Start of Records provided
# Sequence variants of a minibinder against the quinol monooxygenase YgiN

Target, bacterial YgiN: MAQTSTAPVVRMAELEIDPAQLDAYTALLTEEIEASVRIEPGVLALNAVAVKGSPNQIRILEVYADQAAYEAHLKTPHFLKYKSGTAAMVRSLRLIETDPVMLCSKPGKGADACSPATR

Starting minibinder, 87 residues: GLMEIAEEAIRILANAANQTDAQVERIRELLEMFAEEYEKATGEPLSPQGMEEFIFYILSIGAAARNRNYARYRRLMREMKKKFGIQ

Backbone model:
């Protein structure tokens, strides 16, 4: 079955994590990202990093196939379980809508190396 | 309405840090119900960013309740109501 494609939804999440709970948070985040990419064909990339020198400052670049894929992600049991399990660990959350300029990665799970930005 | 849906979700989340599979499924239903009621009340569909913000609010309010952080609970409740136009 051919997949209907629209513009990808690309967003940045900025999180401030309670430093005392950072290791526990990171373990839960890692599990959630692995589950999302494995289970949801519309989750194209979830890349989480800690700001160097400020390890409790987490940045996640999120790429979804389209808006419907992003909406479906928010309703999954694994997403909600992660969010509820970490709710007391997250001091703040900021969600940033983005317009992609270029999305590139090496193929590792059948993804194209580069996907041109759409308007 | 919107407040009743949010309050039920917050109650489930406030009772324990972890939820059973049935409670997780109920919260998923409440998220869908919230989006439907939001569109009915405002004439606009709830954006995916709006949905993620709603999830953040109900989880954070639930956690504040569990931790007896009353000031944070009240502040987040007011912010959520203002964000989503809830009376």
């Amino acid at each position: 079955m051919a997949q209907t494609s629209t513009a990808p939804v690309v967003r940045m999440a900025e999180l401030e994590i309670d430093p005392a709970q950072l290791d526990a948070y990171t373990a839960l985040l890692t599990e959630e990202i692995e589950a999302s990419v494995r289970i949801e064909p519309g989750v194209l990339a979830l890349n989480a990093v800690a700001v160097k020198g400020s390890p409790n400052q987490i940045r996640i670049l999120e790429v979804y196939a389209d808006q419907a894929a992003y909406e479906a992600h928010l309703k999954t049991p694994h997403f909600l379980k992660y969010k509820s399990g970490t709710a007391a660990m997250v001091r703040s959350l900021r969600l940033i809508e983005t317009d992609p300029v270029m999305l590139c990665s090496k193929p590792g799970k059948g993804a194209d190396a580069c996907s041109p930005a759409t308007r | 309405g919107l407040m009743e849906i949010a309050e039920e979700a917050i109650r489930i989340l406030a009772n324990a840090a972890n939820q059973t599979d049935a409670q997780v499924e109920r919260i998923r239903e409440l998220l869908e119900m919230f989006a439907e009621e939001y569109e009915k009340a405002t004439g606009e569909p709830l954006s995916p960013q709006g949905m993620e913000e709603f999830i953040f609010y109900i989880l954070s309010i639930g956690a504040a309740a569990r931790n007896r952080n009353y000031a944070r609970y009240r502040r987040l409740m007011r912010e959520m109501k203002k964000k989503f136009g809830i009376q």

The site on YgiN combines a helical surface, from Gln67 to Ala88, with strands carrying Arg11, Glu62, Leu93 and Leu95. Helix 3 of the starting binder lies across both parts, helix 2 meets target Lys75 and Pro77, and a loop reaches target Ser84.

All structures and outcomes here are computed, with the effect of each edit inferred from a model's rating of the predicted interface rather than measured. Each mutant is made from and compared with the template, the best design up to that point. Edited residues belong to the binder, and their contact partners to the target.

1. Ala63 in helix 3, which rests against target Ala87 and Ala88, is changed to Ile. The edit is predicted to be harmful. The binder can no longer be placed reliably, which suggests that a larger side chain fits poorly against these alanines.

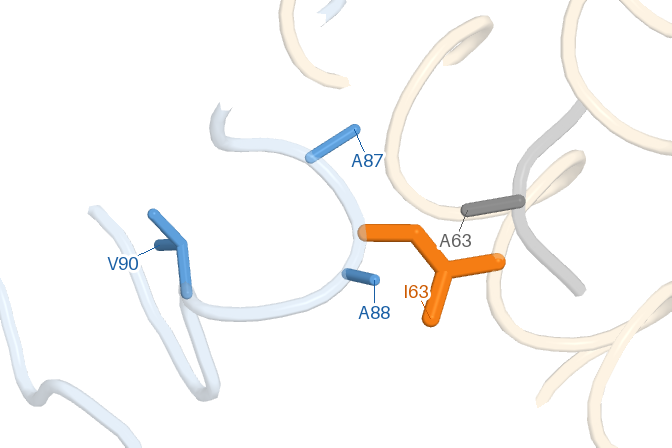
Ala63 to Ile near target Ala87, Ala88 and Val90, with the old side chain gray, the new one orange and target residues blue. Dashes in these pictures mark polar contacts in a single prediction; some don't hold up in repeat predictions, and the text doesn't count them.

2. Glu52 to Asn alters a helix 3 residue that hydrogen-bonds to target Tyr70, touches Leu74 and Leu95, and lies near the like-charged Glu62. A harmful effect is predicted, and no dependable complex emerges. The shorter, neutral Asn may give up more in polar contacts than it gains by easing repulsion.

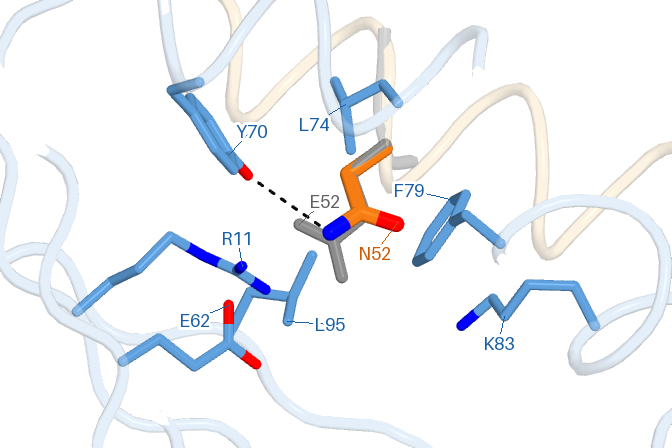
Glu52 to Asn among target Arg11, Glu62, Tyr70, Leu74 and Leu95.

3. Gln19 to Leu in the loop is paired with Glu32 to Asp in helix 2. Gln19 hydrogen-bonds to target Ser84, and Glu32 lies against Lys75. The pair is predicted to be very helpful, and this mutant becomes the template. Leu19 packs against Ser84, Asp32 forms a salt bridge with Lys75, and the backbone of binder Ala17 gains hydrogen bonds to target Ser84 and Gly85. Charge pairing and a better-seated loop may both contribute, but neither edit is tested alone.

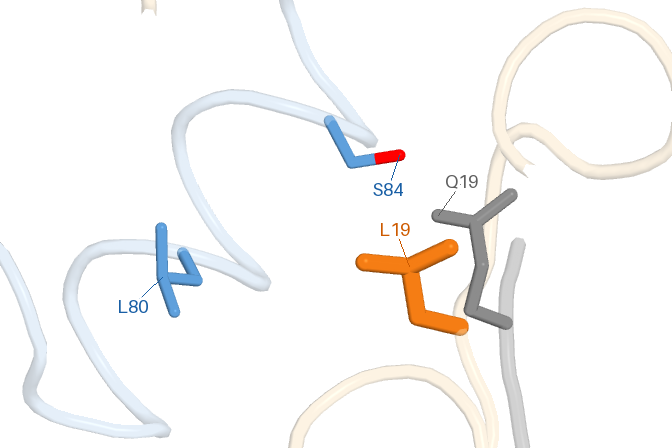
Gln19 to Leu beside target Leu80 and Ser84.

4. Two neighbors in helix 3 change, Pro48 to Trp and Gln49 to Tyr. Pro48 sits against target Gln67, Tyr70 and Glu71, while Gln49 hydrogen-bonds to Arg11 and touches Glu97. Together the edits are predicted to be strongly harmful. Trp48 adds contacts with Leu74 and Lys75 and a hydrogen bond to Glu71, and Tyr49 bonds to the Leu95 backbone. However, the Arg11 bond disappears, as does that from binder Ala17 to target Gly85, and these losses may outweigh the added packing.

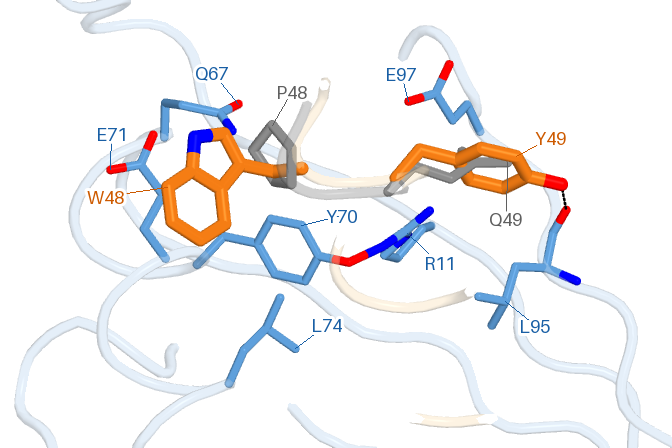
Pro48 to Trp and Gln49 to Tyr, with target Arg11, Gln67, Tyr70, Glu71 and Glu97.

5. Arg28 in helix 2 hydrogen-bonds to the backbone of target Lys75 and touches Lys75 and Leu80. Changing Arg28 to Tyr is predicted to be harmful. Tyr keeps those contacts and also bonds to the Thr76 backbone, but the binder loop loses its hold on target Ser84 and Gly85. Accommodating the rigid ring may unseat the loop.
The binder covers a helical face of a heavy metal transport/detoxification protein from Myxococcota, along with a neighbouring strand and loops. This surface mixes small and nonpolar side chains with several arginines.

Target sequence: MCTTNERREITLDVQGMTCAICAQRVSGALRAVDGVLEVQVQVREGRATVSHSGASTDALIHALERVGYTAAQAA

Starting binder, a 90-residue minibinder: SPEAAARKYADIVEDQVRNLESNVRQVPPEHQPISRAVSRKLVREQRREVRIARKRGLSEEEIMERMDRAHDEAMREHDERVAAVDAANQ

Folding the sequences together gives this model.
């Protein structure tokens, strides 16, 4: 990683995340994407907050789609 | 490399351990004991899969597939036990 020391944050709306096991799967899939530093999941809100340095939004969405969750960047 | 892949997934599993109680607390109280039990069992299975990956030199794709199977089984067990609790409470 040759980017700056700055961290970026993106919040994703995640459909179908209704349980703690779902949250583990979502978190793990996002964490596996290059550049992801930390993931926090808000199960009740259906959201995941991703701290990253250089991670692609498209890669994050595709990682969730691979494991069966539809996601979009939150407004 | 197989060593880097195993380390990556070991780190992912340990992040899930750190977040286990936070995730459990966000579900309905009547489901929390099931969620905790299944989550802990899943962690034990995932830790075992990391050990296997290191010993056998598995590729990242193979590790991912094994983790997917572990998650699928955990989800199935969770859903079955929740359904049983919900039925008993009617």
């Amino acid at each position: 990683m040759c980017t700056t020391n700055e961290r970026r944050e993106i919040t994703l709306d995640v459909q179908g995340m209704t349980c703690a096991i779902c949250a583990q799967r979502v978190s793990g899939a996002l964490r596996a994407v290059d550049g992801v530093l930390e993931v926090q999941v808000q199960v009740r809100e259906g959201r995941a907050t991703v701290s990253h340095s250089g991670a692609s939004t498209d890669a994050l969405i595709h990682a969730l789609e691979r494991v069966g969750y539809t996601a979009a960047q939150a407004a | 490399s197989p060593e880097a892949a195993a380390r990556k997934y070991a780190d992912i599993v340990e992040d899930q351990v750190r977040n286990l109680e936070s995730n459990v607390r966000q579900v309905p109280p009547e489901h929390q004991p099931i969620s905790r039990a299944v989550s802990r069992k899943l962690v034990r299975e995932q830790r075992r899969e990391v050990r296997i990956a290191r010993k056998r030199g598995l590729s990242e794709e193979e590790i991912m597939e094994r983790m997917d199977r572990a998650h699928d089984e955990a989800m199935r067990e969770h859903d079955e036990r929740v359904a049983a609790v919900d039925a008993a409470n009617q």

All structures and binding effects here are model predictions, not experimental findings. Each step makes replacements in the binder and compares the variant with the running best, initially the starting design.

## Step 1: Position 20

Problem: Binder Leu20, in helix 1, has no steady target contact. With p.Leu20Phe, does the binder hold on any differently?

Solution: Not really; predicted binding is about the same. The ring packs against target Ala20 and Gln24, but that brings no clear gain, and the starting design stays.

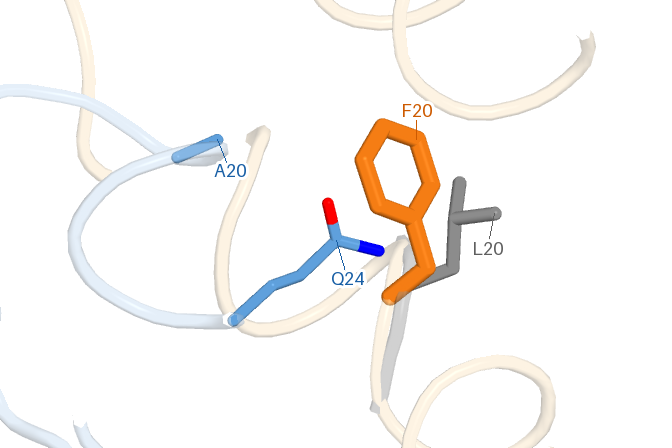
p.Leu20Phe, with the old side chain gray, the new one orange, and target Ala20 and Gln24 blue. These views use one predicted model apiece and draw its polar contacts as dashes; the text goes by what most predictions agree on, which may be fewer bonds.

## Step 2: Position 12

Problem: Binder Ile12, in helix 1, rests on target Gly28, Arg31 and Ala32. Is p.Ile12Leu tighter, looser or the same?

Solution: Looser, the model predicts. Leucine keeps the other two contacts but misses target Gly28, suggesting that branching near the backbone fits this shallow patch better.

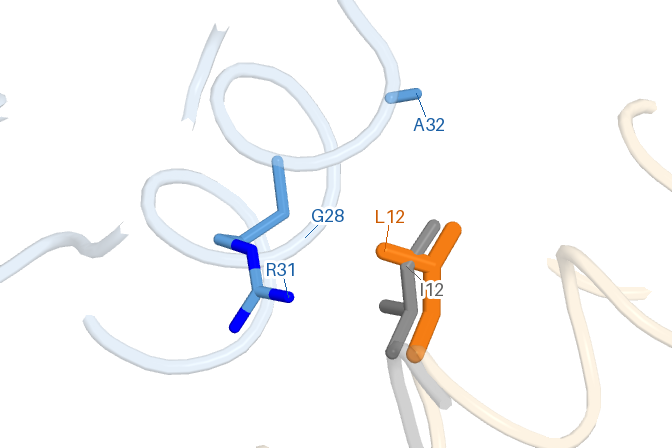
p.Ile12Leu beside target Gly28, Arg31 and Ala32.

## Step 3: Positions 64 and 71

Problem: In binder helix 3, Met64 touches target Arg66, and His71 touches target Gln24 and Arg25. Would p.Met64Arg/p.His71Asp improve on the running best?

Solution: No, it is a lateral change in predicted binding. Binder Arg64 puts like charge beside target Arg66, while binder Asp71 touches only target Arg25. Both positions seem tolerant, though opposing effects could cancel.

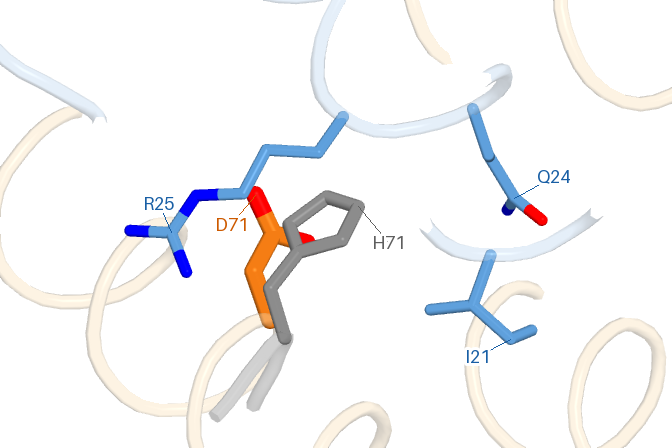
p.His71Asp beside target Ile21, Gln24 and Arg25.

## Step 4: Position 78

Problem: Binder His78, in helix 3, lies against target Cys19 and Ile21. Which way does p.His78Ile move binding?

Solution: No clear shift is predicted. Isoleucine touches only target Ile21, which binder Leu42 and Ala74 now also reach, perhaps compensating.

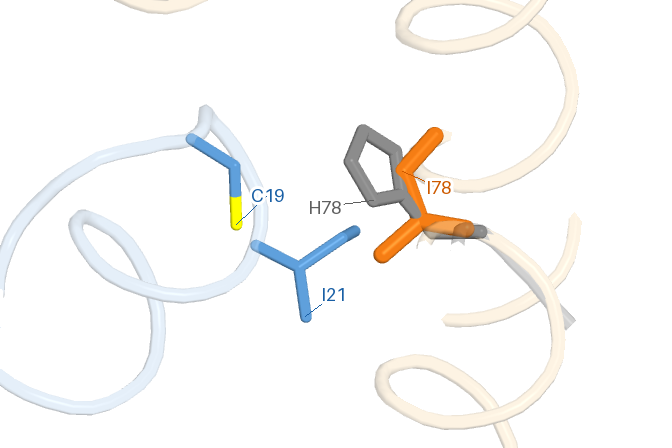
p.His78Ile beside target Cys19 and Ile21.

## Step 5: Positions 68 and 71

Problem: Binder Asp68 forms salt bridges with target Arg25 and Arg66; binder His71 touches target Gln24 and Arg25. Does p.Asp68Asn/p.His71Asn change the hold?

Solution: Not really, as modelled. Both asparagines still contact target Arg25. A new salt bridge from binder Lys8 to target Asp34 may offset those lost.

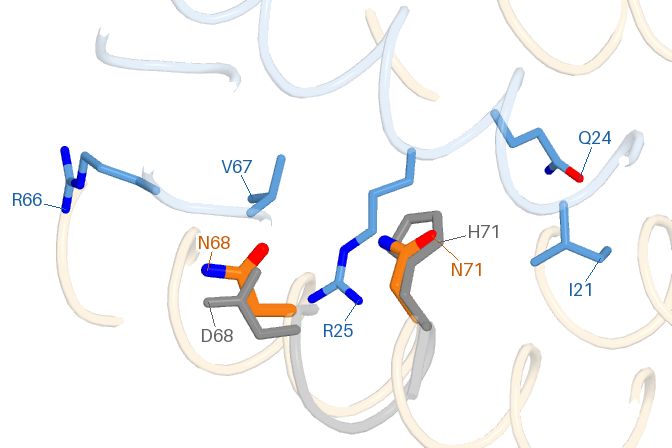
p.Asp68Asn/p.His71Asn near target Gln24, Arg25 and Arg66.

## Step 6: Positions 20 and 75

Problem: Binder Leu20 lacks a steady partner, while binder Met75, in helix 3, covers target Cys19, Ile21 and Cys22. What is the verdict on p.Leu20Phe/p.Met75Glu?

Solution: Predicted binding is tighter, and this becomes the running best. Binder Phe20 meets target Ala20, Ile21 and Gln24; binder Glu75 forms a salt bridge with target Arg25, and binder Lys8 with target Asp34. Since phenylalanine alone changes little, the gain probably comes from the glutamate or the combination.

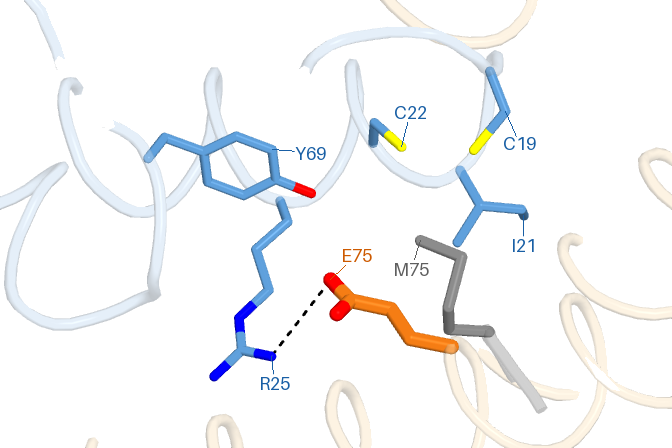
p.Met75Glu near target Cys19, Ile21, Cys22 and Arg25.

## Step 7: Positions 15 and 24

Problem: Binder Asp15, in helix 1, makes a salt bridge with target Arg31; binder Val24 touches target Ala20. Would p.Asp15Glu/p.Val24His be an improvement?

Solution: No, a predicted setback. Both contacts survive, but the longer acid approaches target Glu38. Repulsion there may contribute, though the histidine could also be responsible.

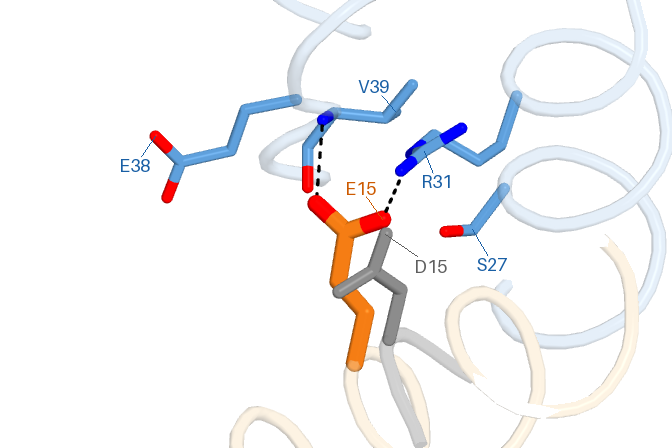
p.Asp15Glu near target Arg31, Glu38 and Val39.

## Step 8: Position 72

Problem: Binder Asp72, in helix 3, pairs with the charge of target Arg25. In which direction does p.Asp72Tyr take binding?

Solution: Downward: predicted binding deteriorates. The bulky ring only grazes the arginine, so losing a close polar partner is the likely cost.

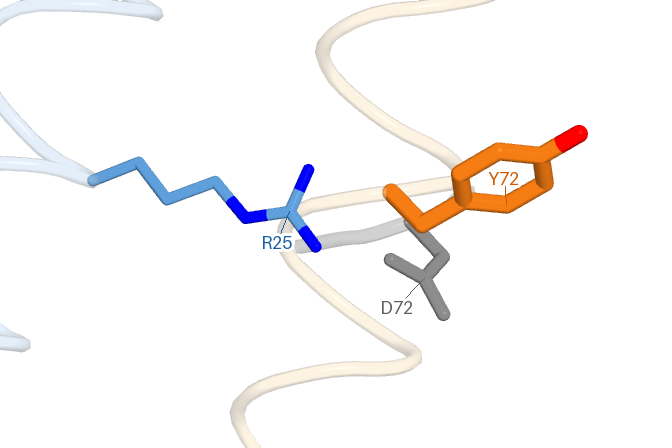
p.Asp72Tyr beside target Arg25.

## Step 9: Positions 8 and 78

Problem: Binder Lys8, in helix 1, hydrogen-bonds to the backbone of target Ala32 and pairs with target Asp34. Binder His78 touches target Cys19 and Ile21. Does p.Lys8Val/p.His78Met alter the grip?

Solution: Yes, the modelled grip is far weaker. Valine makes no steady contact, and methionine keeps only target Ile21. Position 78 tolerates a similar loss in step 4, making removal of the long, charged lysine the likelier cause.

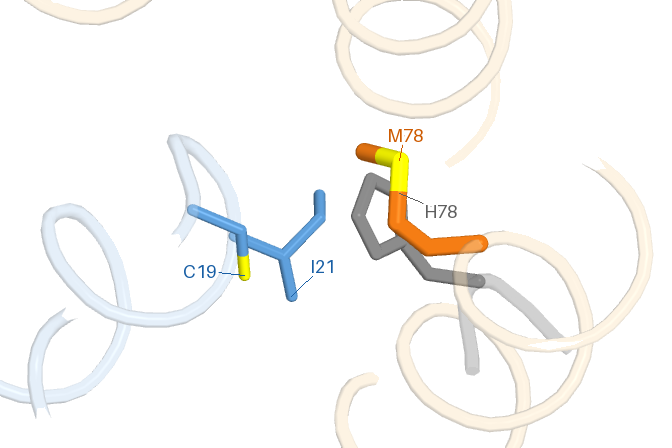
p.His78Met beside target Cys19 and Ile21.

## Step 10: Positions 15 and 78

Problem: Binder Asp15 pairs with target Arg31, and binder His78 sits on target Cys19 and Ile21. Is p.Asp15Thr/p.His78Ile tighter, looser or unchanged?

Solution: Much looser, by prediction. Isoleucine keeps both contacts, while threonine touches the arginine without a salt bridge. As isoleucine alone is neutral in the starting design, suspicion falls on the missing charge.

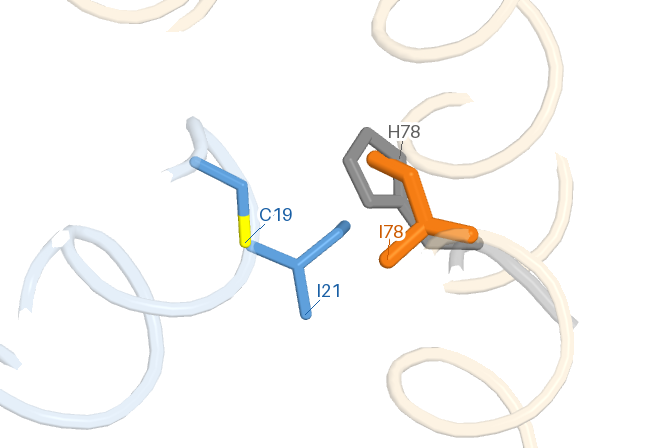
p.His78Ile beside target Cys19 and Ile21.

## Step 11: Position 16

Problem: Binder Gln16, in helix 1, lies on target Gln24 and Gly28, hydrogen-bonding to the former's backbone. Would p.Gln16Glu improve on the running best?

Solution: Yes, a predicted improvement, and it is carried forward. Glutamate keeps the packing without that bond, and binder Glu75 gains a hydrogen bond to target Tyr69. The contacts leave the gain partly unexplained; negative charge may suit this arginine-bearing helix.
End of Records provided
* **What the task asks**: Lines containing the word "really": copy every one of them from the records above.

* **Written reply**:
Solution: Not really; predicted binding is about the same. The ring packs against target Ala20 and Gln24, but that brings no clear gain, and the starting design stays.
Solution: Not really, as modelled. Both asparagines still contact target Arg25. A new salt bridge from binder Lys8 to target Asp34 may offset those lost.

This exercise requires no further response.